=== DATA FOR ANALYSIS ===
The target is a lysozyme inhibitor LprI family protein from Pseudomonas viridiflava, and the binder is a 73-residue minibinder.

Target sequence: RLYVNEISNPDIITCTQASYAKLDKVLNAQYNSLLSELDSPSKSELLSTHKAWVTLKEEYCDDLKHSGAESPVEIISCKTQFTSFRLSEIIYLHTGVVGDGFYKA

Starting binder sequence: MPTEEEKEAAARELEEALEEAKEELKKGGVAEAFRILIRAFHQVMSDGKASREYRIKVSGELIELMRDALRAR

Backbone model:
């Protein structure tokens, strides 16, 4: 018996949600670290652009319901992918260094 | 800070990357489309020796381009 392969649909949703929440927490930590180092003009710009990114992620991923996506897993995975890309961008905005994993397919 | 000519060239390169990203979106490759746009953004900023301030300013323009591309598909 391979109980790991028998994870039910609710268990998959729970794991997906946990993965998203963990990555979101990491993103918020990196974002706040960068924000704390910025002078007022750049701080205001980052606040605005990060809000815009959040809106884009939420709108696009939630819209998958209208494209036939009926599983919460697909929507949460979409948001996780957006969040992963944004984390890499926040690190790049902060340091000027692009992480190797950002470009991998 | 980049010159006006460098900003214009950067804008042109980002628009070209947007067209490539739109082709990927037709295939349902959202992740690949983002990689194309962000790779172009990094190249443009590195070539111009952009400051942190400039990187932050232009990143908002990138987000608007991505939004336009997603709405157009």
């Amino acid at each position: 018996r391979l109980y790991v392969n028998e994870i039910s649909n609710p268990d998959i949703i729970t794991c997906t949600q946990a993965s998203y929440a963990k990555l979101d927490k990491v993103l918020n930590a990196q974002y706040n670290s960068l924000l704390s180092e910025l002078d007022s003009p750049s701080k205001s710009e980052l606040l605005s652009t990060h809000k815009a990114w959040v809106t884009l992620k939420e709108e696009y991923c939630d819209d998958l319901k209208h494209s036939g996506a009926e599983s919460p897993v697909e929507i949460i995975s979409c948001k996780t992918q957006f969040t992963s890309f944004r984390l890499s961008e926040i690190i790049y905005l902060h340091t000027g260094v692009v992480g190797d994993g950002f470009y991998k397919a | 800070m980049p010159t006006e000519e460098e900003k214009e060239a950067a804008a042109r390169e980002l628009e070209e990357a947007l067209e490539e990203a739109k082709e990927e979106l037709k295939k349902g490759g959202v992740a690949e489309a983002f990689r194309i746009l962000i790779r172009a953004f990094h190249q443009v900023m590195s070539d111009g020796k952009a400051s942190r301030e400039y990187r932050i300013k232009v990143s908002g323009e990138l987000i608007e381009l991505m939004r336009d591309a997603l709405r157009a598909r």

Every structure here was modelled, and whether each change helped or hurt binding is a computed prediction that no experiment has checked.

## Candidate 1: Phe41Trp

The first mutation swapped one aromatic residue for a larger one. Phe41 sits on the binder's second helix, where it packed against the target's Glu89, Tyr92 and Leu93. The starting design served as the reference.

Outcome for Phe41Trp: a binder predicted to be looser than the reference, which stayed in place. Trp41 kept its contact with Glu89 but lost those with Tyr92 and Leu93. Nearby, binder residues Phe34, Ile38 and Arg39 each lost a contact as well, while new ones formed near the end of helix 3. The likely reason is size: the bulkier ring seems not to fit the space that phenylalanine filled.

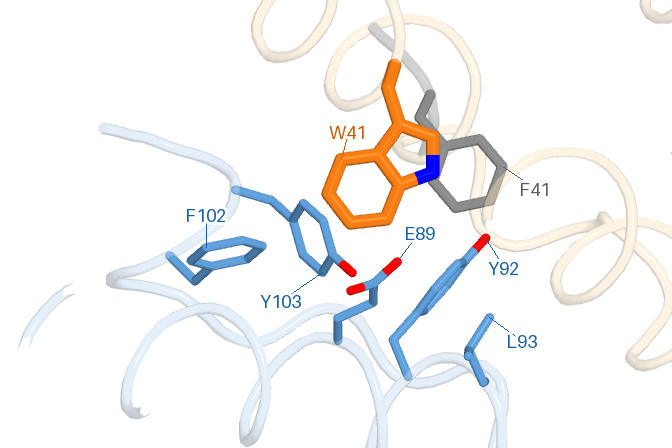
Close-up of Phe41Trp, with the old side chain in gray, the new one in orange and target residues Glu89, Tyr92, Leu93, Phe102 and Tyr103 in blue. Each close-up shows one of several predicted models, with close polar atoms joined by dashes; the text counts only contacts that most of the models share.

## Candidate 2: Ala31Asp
===
TRY IT: Pictures aside, retype the entries above exactly as they are.

TASK ANSWER:
The target is a lysozyme inhibitor LprI family protein from Pseudomonas viridiflava, and the binder is a 73-residue minibinder.

Target sequence: RLYVNEISNPDIITCTQASYAKLDKVLNAQYNSLLSELDSPSKSELLSTHKAWVTLKEEYCDDLKHSGAESPVEIISCKTQFTSFRLSEIIYLHTGVVGDGFYKA

Starting binder sequence: MPTEEEKEAAARELEEALEEAKEELKKGGVAEAFRILIRAFHQVMSDGKASREYRIKVSGELIELMRDALRAR

Backbone model:
């Protein structure tokens, strides 16, 4: 018996949600670290652009319901992918260094 | 800070990357489309020796381009 392969649909949703929440927490930590180092003009710009990114992620991923996506897993995975890309961008905005994993397919 | 000519060239390169990203979106490759746009953004900023301030300013323009591309598909 391979109980790991028998994870039910609710268990998959729970794991997906946990993965998203963990990555979101990491993103918020990196974002706040960068924000704390910025002078007022750049701080205001980052606040605005990060809000815009959040809106884009939420709108696009939630819209998958209208494209036939009926599983919460697909929507949460979409948001996780957006969040992963944004984390890499926040690190790049902060340091000027692009992480190797950002470009991998 | 980049010159006006460098900003214009950067804008042109980002628009070209947007067209490539739109082709990927037709295939349902959202992740690949983002990689194309962000790779172009990094190249443009590195070539111009952009400051942190400039990187932050232009990143908002990138987000608007991505939004336009997603709405157009």
């Amino acid at each position: 018996r391979l109980y790991v392969n028998e994870i039910s649909n609710p268990d998959i949703i729970t794991c997906t949600q946990a993965s998203y929440a963990k990555l979101d927490k990491v993103l918020n930590a990196q974002y706040n670290s960068l924000l704390s180092e910025l002078d007022s003009p750049s701080k205001s710009e980052l606040l605005s652009t990060h809000k815009a990114w959040v809106t884009l992620k939420e709108e696009y991923c939630d819209d998958l319901k209208h494209s036939g996506a009926e599983s919460p897993v697909e929507i949460i995975s979409c948001k996780t992918q957006f969040t992963s890309f944004r984390l890499s961008e926040i690190i790049y905005l902060h340091t000027g260094v692009v992480g190797d994993g950002f470009y991998k397919a | 800070m980049p010159t006006e000519e460098e900003k214009e060239a950067a804008a042109r390169e980002l628009e070209e990357a947007l067209e490539e990203a739109k082709e990927e979106l037709k295939k349902g490759g959202v992740a690949e489309a983002f990689r194309i746009l962000i790779r172009a953004f990094h190249q443009v900023m590195s070539d111009g020796k952009a400051s942190r301030e400039y990187r932050i300013k232009v990143s908002g323009e990138l987000i608007e381009l991505m939004r336009d591309a997603l709405r157009a598909r």

Every structure here was modelled, and whether each change helped or hurt binding is a computed prediction that no experiment has checked.

## Candidate 1: Phe41Trp

The first mutation swapped one aromatic residue for a larger one. Phe41 sits on the binder's second helix, where it packed against the target's Glu89, Tyr92 and Leu93. The starting design served as the reference.

Outcome for Phe41Trp: a binder predicted to be looser than the reference, which stayed in place. Trp41 kept its contact with Glu89 but lost those with Tyr92 and Leu93. Nearby, binder residues Phe34, Ile38 and Arg39 each lost a contact as well, while new ones formed near the end of helix 3. The likely reason is size: the bulkier ring seems not to fit the space that phenylalanine filled.

Close-up of Phe41Trp, with the old side chain in gray, the new one in orange and target residues Glu89, Tyr92, Leu93, Phe102 and Tyr103 in blue. Each close-up shows one of several predicted models, with close polar atoms joined by dashes; the text counts only contacts that most of the models share.

## Candidate 2: Ala31Asp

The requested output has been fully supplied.